Since the launch of Ubuntu server 18.04, I’ve had a few people ask me how to setup bridged networking since the changeover to netplan for networking. The setup’s actually quite straight forwards once you know how. Start out by installing KVM and associated packages (I’m assuming you’re on a fresh Ubuntu 18.04 box):
sudo apt install bridge-utils qemu-kvm libvirt-bin
You should now be able to access virsh, to test it just run the command to list the virtual machines on the host (this will of course output an empty list. We just want to make sure the command hasn’t failed before going further):
virsh list --all
Id Name State
Now edit the netplan file for the networking configuration of the host system:
sudo nano /etc/netplan/50-cloud-init.yaml
The configuration should be edited to look similar to this:
network:
ethernets:
eno1:
addresses: []
dhcp4: true
optional: true
version: 2
bridges:
br0:
interfaces: [eno1]
dhcp4: true
parameters:
stp: false
forward-delay: 0
We’re basically defining a single ethernet port (eno1) and assigning it to a bride. Note that you can check your ethernet port name using the ‘ip address’ command on the command line and it will return your network adapters and IP addresses.
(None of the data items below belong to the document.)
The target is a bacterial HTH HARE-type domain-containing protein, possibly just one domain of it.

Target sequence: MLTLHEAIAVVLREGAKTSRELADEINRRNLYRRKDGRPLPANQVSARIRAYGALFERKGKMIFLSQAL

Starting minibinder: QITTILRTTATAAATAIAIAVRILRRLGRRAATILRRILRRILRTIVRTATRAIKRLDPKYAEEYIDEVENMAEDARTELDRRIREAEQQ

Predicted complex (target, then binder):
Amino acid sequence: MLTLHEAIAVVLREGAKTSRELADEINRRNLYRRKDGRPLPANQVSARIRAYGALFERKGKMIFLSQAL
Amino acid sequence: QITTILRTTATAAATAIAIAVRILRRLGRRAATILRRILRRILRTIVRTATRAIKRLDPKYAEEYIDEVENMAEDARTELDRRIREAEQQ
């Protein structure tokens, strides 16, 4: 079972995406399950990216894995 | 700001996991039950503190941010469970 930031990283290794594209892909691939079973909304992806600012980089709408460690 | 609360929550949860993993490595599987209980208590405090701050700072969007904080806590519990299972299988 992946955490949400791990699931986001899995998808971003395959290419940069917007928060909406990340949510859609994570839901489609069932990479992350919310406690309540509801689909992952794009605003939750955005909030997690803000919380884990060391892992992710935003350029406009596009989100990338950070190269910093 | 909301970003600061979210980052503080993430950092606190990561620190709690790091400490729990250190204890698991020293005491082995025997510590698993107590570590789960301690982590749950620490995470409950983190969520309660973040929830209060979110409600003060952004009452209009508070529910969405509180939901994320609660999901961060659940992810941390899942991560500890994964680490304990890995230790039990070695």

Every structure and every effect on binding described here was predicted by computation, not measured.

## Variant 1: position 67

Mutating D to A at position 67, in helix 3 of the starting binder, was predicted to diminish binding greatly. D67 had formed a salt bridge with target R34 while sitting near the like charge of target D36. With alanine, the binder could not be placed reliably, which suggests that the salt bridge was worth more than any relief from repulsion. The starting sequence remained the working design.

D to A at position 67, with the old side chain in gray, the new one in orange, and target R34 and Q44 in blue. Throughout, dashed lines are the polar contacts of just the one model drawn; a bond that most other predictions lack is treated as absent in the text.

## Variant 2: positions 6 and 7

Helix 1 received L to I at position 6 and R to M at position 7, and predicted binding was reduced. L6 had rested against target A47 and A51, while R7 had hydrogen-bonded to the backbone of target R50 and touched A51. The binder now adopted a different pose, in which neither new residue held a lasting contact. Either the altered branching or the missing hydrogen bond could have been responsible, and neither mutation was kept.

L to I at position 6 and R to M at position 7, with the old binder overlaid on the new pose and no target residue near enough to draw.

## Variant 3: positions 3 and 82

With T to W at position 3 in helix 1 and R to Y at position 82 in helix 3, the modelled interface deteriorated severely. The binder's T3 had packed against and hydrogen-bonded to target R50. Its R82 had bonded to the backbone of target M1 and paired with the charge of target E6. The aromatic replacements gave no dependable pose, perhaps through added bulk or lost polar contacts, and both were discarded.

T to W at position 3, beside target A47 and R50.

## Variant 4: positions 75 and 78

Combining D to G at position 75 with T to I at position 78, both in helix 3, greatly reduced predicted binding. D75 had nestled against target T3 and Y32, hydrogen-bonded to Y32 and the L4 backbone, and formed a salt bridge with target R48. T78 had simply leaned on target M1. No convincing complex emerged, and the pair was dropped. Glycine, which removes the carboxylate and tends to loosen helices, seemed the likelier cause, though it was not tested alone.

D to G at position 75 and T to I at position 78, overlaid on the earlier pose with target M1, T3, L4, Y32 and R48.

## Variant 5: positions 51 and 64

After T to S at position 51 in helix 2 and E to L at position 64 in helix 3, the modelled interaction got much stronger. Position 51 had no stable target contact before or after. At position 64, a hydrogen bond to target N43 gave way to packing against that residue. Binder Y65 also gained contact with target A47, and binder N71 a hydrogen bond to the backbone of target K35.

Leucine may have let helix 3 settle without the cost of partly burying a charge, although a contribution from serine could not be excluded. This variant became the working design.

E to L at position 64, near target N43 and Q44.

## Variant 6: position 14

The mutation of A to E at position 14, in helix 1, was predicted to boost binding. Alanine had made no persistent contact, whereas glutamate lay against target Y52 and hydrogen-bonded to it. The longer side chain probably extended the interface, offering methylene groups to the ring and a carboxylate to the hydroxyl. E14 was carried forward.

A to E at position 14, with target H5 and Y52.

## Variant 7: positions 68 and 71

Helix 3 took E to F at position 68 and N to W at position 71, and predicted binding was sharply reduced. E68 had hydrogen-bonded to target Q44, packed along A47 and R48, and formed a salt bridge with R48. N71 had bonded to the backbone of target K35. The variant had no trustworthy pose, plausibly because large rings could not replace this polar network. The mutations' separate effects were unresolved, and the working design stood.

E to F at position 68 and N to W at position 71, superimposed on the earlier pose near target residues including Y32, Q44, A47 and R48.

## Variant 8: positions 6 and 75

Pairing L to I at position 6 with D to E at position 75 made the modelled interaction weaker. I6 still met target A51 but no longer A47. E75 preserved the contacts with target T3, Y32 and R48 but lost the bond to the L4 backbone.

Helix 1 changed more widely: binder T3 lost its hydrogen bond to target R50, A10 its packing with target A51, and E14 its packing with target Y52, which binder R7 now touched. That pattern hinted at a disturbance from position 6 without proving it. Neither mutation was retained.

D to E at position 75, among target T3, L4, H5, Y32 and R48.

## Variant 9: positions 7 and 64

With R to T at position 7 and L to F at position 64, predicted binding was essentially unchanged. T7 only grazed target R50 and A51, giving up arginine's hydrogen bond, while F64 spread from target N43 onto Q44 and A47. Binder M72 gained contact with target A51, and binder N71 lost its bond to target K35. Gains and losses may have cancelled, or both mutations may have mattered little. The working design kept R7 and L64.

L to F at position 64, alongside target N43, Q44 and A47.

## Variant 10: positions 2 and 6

It should be resonably obvious which one is your ethernet adapter from the list!
It’s worth noting that in this setup, we’re allowing DHCP to allocate addresses to the machine. If this isn’t what you want, take a look at the netplan examples here: https://netplan.io/examples
You can apply these change using:
sudo netplan apply
And check it’s working:
ip address
or
networkctl list
If you’ve gotten this far without a network issue, you should be able to create machines using your favorite tool. I use Virtual Machine Manager (https://virt-manager.org/) which provides a reasonable user interface as well as remote management via SSH.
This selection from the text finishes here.